- _MATERIAL FOR THIS EXERCISE_
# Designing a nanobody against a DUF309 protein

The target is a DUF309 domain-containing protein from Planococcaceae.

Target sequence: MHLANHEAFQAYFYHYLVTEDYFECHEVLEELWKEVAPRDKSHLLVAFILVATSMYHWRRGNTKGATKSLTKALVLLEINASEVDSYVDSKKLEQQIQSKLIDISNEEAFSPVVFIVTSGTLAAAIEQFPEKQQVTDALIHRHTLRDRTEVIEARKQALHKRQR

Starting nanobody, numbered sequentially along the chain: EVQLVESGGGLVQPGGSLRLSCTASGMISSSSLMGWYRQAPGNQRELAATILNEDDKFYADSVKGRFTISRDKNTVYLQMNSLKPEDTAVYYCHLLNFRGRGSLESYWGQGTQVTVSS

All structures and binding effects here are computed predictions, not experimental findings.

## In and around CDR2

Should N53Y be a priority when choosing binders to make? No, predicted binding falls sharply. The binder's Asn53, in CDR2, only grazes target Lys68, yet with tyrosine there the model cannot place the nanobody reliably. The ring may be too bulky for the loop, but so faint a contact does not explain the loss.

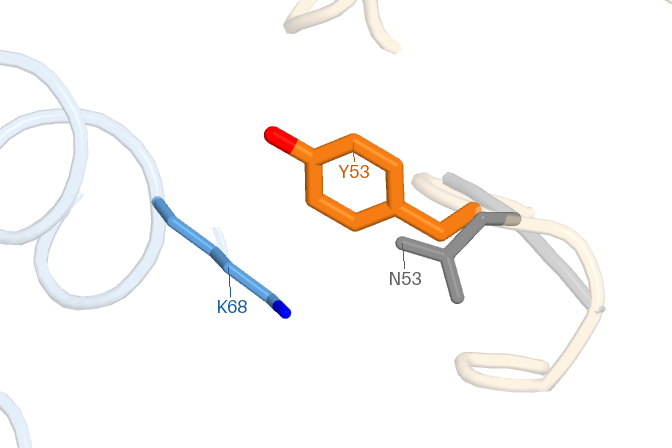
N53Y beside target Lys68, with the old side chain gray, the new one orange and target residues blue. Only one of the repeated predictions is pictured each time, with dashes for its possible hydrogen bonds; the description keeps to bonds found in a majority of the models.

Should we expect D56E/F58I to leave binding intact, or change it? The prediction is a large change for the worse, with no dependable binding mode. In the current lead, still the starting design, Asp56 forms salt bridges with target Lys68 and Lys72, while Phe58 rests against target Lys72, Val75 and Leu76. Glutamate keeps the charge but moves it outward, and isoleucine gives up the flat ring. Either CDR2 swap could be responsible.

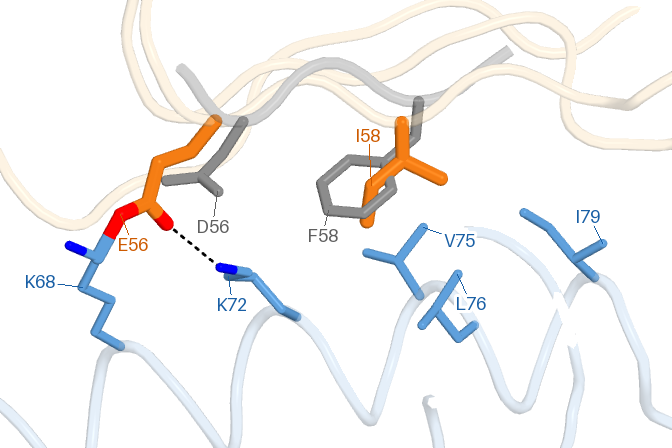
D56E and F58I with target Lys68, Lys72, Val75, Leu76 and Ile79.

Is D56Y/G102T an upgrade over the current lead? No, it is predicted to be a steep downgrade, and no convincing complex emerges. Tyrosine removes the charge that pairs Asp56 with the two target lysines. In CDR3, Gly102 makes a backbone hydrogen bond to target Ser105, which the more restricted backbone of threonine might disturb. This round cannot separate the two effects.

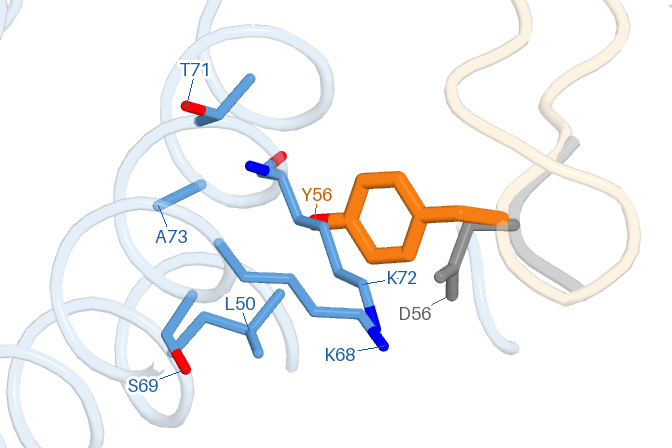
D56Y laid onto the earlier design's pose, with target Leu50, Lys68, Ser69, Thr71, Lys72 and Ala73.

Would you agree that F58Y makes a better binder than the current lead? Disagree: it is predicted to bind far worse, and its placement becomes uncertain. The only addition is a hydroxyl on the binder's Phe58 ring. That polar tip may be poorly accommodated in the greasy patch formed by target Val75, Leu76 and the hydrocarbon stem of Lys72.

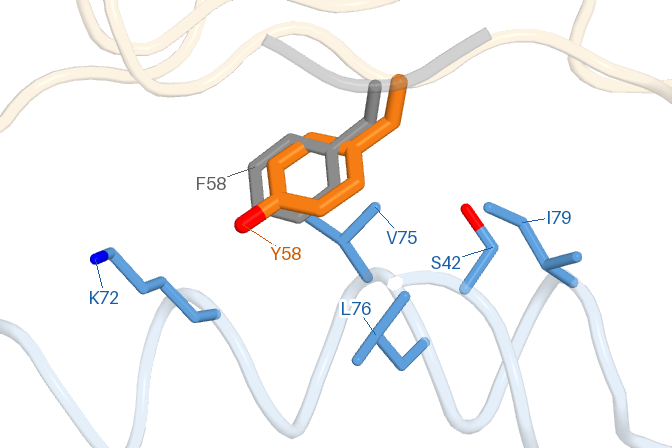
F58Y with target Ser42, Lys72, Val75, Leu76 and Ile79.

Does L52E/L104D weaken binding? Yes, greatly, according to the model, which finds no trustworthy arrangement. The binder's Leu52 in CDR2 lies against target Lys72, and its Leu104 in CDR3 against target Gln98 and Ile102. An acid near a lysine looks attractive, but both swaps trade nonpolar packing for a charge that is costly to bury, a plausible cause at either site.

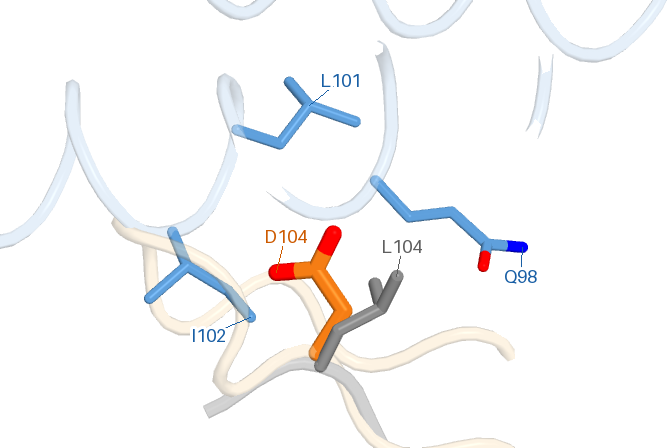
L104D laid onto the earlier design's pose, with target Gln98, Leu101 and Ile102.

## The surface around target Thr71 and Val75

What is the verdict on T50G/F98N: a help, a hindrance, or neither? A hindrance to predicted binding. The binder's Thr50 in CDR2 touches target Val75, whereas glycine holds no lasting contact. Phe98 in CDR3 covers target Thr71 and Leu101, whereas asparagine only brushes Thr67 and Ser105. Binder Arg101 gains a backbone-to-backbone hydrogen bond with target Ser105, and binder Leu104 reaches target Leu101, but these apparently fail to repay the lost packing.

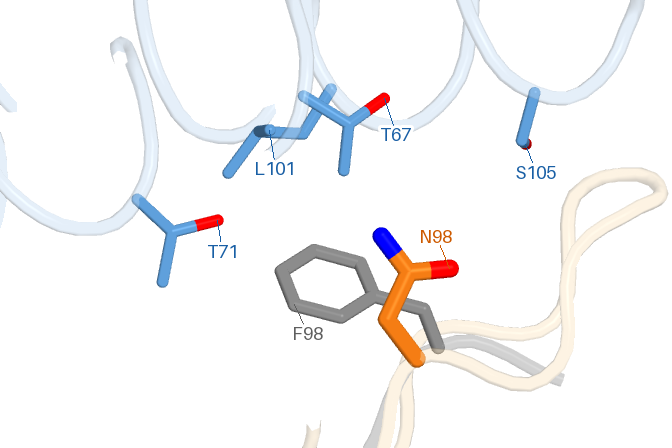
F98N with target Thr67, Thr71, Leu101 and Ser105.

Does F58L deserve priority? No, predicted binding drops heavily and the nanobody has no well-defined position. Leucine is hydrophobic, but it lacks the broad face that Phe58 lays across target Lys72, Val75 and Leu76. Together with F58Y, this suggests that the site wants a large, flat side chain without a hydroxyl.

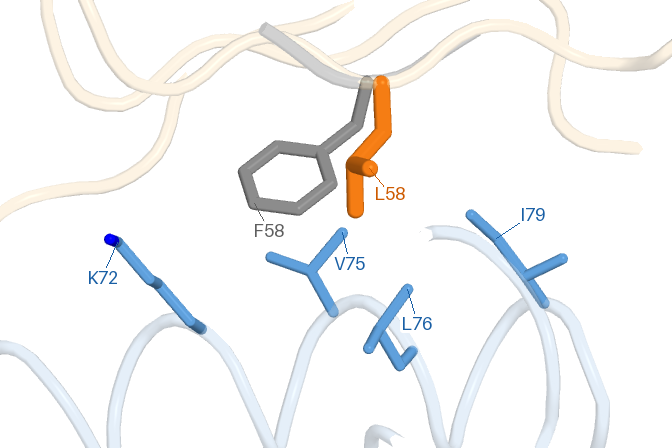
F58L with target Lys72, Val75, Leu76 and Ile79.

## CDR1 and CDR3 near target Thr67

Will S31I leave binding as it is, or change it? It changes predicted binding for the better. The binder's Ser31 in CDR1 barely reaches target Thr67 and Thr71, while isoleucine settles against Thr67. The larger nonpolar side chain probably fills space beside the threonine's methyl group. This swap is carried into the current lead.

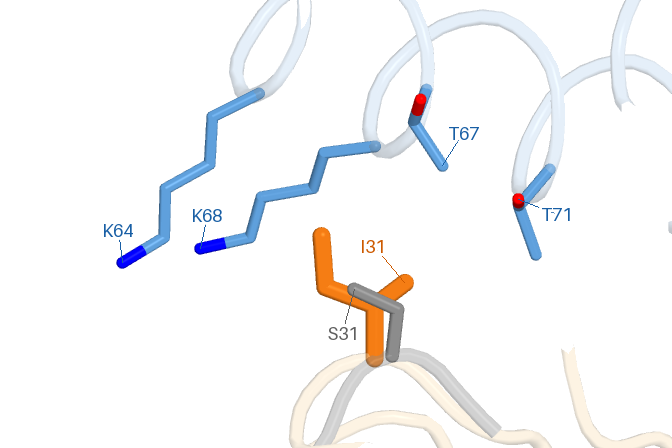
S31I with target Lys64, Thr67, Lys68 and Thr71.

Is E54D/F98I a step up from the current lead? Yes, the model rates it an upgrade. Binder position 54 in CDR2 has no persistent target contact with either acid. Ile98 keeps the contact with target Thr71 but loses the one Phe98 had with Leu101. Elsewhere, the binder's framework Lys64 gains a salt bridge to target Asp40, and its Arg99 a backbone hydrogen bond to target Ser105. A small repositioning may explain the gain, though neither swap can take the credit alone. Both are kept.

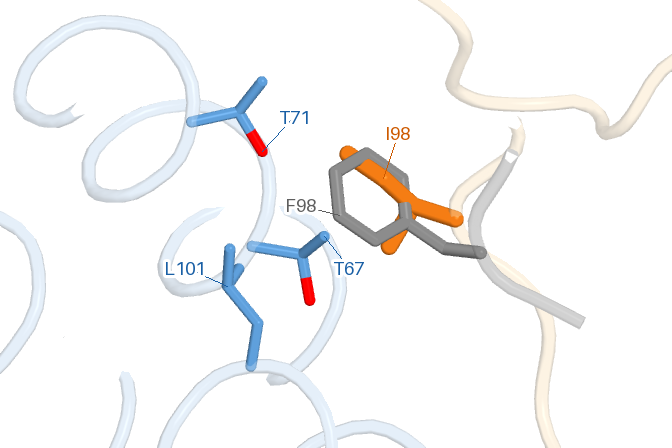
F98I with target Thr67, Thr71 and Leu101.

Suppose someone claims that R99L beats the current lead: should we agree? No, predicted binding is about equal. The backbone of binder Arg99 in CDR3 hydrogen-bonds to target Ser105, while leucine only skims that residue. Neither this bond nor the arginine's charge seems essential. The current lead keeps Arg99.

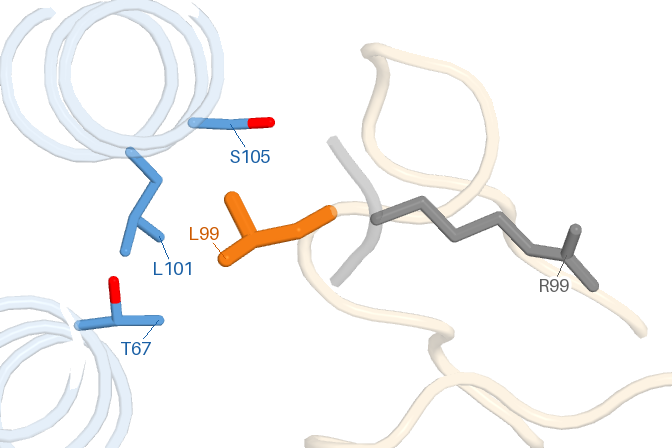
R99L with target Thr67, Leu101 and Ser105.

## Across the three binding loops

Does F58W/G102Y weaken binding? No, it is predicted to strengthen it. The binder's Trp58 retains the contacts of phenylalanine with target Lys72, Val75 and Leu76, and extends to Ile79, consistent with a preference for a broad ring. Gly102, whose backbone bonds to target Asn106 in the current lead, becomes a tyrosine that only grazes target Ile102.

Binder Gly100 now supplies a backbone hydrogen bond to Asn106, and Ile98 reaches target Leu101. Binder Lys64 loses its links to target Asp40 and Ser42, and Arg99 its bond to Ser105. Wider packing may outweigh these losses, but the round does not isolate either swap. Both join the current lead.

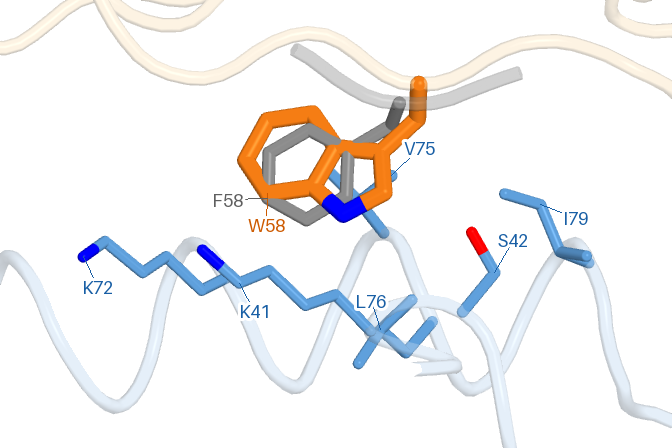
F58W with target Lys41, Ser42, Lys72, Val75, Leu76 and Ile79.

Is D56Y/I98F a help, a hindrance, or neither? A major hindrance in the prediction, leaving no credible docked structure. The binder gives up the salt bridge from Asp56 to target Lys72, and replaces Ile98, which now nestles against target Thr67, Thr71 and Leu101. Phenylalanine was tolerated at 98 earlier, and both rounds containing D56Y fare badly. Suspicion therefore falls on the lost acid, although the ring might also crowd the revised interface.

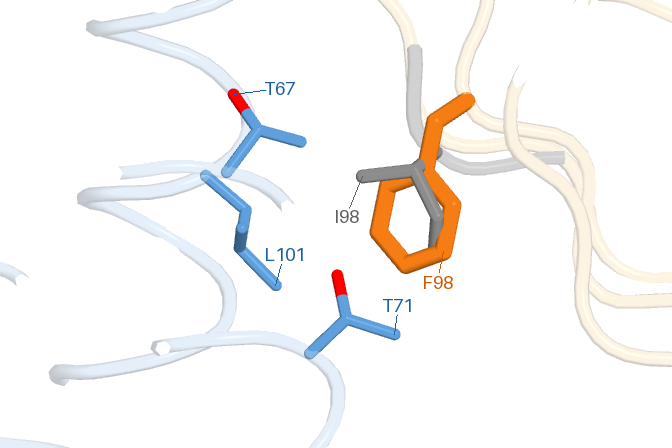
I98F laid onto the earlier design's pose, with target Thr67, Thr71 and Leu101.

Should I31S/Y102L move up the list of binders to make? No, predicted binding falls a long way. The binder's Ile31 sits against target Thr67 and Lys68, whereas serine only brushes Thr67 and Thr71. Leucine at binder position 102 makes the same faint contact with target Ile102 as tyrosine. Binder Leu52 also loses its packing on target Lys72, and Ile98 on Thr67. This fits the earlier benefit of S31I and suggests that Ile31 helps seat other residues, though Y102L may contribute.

- _EXERCISE BRIEF_
An exact transcription is needed of the lines from the one with "Binder Gly100 now" to the one with "I98F laid onto" above, both ends included, with pictures left out.

- _WRITTEN ANSWER_
Binder Gly100 now supplies a backbone hydrogen bond to Asn106, and Ile98 reaches target Leu101. Binder Lys64 loses its links to target Asp40 and Ser42, and Arg99 its bond to Ser105. Wider packing may outweigh these losses, but the round does not isolate either swap. Both join the current lead.

F58W with target Lys41, Ser42, Lys72, Val75, Leu76 and Ile79.

Is D56Y/I98F a help, a hindrance, or neither? A major hindrance in the prediction, leaving no credible docked structure. The binder gives up the salt bridge from Asp56 to target Lys72, and replaces Ile98, which now nestles against target Thr67, Thr71 and Leu101. Phenylalanine was tolerated at 98 earlier, and both rounds containing D56Y fare badly. Suspicion therefore falls on the lost acid, although the ring might also crowd the revised interface.

I98F laid onto the earlier design's pose, with target Thr67, Thr71 and Leu101.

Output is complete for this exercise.